Adding credence to the notion that any rich schmuck can be president, John Travolta plays a Democratic candidate in this 1998 political satire.

Adapted from an anonymously published novel about the Clintons (optioned for over $1 million), Primary Colors very openly deals with Bill’s 1992 campaign. It follows governor “Jack Stanton” and his wife (Emma Thompson) on the campaign trail, and depicts a time when scandal actually harmed a candidate’s chances. On the rocky road to the White House (not the marshmallow kind, although there is a three-minute shot of a Krispy Kreme shop that surely funded those screen rights) we meet a colourful cast of campaign staff, including a self-proclaimed redneck strategist (Billy Bob Thornton) and a formerly institutionalised advisor (Kathy Bates). No Russians though.

Mike Nichols and Elaine May reunite to direct and write (respectively) a pointed political drama, a cynical, real-world antidote to the previous year’s “real-life pilot plays the president” movie Air Force OneThe film dredges the “When they go low, we go high” myth with none of the optimism found in the comparable work of Aaron Sorkin (except Allison Janney does show up), painting the Clintons as sincere yet ruthlessly ambitious. Travolta’s turn is so uncanny it’s almost disturbing, and since Pulp Fiction co-star Samuel L. Jackson played the commander-in-chief in Big Game it must be time for Bruce Willis to portray a president. Presumably Gerald Ford or Lex Luthor.
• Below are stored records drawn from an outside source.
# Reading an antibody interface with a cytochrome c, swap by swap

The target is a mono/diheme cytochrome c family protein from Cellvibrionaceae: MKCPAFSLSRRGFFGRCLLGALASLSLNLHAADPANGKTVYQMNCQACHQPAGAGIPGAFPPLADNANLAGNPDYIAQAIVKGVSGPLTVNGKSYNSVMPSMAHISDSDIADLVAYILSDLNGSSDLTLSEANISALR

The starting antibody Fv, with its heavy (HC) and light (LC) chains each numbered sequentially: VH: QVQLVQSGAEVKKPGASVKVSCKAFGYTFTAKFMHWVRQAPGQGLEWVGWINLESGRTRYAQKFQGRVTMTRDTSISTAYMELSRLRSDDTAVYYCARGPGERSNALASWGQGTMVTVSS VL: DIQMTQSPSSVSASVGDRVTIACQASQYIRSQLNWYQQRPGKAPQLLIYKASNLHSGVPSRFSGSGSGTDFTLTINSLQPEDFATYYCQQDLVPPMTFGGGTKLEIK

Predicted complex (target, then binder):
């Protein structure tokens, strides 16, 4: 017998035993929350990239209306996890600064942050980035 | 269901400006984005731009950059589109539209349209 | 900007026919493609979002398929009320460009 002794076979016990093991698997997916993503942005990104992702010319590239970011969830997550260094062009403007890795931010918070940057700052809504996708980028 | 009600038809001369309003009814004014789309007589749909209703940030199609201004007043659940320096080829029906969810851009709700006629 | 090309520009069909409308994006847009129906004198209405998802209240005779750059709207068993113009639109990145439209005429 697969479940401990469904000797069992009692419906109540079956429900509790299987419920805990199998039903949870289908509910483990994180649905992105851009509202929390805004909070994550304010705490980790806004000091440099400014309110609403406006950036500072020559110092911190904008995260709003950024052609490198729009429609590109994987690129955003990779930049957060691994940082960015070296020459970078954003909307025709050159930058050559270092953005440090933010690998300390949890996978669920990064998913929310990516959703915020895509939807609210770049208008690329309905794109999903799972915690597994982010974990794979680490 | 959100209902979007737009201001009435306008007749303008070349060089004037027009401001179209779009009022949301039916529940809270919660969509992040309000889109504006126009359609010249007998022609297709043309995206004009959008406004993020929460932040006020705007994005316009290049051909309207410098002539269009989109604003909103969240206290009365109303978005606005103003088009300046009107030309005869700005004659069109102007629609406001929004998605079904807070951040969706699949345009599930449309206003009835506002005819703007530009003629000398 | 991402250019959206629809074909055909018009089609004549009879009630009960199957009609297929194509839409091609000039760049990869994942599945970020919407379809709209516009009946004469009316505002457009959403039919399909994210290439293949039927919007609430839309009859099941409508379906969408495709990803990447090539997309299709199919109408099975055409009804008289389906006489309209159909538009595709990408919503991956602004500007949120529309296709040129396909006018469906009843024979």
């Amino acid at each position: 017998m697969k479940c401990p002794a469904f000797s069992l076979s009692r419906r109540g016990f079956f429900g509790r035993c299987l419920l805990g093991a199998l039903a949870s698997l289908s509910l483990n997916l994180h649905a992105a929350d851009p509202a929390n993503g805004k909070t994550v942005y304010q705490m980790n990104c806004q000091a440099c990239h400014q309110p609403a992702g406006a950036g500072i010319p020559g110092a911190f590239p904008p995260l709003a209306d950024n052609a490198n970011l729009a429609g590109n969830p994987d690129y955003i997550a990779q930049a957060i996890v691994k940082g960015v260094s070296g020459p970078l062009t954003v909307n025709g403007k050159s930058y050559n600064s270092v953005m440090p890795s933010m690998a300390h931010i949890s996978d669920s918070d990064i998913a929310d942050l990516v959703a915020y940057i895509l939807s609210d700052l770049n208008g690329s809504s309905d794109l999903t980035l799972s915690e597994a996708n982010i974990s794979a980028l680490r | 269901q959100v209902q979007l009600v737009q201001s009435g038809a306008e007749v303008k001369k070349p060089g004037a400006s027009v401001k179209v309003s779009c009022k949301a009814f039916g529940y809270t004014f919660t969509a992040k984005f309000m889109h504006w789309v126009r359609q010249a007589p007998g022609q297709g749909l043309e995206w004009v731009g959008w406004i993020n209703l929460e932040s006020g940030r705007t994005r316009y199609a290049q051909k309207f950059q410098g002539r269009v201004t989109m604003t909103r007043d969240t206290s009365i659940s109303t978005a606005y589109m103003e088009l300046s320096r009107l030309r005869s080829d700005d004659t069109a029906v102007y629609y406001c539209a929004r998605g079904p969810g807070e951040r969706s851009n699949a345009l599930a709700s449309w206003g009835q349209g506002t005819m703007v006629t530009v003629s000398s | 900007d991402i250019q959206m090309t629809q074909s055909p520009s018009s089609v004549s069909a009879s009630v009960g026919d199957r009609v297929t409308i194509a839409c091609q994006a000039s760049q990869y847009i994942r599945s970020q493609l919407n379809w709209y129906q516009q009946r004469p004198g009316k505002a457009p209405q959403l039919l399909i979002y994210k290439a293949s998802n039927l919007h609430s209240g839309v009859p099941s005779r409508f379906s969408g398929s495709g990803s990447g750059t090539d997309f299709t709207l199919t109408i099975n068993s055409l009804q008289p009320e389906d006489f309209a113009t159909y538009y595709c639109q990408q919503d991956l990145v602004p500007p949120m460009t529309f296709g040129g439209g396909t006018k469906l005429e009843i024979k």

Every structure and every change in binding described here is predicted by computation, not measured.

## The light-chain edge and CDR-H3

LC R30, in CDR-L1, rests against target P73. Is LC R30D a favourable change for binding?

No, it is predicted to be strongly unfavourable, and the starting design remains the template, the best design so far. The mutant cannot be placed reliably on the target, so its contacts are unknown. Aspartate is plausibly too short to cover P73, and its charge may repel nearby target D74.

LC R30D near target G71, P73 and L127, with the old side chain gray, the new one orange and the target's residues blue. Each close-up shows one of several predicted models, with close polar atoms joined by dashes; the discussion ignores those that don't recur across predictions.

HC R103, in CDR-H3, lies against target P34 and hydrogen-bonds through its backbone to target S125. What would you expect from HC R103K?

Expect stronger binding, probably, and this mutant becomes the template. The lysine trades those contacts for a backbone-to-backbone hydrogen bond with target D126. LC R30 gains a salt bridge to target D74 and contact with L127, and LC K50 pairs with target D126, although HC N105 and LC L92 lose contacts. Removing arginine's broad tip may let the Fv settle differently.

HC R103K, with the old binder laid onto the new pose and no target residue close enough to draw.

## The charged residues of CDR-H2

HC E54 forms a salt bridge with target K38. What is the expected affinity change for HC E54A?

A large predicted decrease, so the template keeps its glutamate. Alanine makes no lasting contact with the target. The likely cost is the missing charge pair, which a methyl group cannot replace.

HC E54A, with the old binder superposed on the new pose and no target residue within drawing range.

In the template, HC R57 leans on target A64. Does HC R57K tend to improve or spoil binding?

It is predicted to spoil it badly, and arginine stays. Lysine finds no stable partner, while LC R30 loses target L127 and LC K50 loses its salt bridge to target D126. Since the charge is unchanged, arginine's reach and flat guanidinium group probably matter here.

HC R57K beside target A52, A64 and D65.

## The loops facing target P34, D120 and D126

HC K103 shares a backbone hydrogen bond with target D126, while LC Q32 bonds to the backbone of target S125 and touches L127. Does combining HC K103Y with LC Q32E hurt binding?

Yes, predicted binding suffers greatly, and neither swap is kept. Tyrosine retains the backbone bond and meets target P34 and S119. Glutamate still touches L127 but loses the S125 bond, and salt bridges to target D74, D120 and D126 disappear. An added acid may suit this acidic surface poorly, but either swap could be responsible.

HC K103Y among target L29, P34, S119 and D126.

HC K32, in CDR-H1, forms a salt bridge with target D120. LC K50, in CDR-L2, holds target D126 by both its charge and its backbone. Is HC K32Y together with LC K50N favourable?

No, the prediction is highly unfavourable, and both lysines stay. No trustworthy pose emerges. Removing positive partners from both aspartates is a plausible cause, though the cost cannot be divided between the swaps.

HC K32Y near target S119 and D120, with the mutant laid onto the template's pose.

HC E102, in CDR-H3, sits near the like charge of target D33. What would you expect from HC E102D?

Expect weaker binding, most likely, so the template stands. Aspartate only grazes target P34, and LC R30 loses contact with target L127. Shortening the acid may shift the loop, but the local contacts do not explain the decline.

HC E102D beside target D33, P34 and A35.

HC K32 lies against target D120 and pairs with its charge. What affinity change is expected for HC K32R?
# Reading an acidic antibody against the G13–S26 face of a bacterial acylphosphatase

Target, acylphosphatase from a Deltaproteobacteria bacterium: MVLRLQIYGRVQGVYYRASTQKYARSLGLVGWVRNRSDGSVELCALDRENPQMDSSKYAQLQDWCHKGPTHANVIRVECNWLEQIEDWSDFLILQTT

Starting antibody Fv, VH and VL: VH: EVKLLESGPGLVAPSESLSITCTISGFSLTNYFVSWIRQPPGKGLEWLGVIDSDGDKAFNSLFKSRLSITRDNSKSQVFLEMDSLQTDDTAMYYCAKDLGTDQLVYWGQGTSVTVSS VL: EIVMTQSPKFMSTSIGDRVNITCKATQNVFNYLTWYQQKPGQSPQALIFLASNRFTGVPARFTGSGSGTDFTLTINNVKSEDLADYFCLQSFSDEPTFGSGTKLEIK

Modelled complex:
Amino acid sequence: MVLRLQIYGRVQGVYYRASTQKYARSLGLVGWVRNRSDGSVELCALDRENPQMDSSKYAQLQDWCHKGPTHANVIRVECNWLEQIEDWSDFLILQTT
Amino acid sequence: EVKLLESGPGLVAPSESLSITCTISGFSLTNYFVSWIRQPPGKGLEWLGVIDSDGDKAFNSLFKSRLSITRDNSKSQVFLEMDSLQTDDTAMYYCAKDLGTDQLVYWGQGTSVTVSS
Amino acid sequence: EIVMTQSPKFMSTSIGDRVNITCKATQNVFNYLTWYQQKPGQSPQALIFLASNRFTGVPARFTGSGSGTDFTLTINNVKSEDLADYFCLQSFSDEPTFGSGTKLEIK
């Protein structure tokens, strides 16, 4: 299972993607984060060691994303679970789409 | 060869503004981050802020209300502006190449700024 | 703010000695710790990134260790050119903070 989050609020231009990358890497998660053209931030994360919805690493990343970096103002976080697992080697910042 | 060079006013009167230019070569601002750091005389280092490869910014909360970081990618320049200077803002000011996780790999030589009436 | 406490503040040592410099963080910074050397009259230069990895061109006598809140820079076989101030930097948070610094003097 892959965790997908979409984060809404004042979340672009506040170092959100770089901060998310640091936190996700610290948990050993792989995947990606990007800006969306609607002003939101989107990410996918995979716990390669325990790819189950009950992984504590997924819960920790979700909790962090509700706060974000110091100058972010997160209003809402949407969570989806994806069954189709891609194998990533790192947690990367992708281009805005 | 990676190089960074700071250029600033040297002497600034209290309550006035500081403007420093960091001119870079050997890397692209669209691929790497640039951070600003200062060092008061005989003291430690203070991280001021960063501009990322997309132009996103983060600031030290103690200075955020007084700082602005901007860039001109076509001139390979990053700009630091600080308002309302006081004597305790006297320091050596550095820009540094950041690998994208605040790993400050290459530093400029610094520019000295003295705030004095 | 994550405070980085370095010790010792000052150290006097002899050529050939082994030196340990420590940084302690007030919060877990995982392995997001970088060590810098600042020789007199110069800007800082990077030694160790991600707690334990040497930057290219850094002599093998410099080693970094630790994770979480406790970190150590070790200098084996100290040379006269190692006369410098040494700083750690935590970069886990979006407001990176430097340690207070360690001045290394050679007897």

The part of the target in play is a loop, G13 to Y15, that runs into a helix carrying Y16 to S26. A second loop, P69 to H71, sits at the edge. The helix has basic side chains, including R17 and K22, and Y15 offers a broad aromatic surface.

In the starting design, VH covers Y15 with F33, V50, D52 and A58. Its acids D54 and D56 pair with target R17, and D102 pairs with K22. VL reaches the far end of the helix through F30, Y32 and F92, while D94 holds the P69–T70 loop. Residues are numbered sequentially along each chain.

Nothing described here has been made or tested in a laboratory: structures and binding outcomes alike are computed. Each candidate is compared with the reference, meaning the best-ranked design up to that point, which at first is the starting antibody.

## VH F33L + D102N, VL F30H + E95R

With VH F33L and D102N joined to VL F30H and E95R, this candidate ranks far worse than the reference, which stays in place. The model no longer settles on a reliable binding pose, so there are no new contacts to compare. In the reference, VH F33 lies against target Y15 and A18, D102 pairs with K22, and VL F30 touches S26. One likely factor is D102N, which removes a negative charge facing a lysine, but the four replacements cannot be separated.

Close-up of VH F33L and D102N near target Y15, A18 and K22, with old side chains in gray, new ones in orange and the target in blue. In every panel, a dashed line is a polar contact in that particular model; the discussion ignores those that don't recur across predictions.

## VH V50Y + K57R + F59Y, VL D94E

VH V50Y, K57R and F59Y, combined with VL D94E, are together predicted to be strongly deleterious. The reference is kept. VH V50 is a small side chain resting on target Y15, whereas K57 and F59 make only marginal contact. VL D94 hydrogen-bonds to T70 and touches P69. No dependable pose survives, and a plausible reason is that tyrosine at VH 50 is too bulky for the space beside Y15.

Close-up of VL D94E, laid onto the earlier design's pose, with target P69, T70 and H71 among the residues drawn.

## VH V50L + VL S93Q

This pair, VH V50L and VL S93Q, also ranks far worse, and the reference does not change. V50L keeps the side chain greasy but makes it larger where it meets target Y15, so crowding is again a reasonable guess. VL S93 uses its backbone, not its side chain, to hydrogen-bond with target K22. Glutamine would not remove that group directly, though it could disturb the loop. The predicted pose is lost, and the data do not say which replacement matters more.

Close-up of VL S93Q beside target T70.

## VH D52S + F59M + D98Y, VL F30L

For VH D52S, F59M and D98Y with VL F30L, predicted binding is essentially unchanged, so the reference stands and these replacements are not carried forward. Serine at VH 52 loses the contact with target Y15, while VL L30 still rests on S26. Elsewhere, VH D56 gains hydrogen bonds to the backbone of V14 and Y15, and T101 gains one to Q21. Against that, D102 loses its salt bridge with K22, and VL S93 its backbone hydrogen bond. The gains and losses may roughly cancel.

The result is more cinematic than last year’s similarly themed The Front Runner, its writing sharp and satire chilling (one sex scandal involves someone called Cashmere McLeod, which sounds eerily like Stormy Daniels). It bombed at the box office, probably because if anyone wanted to watch people discuss Bill Clinton’s sex life they could just turn on their TVs.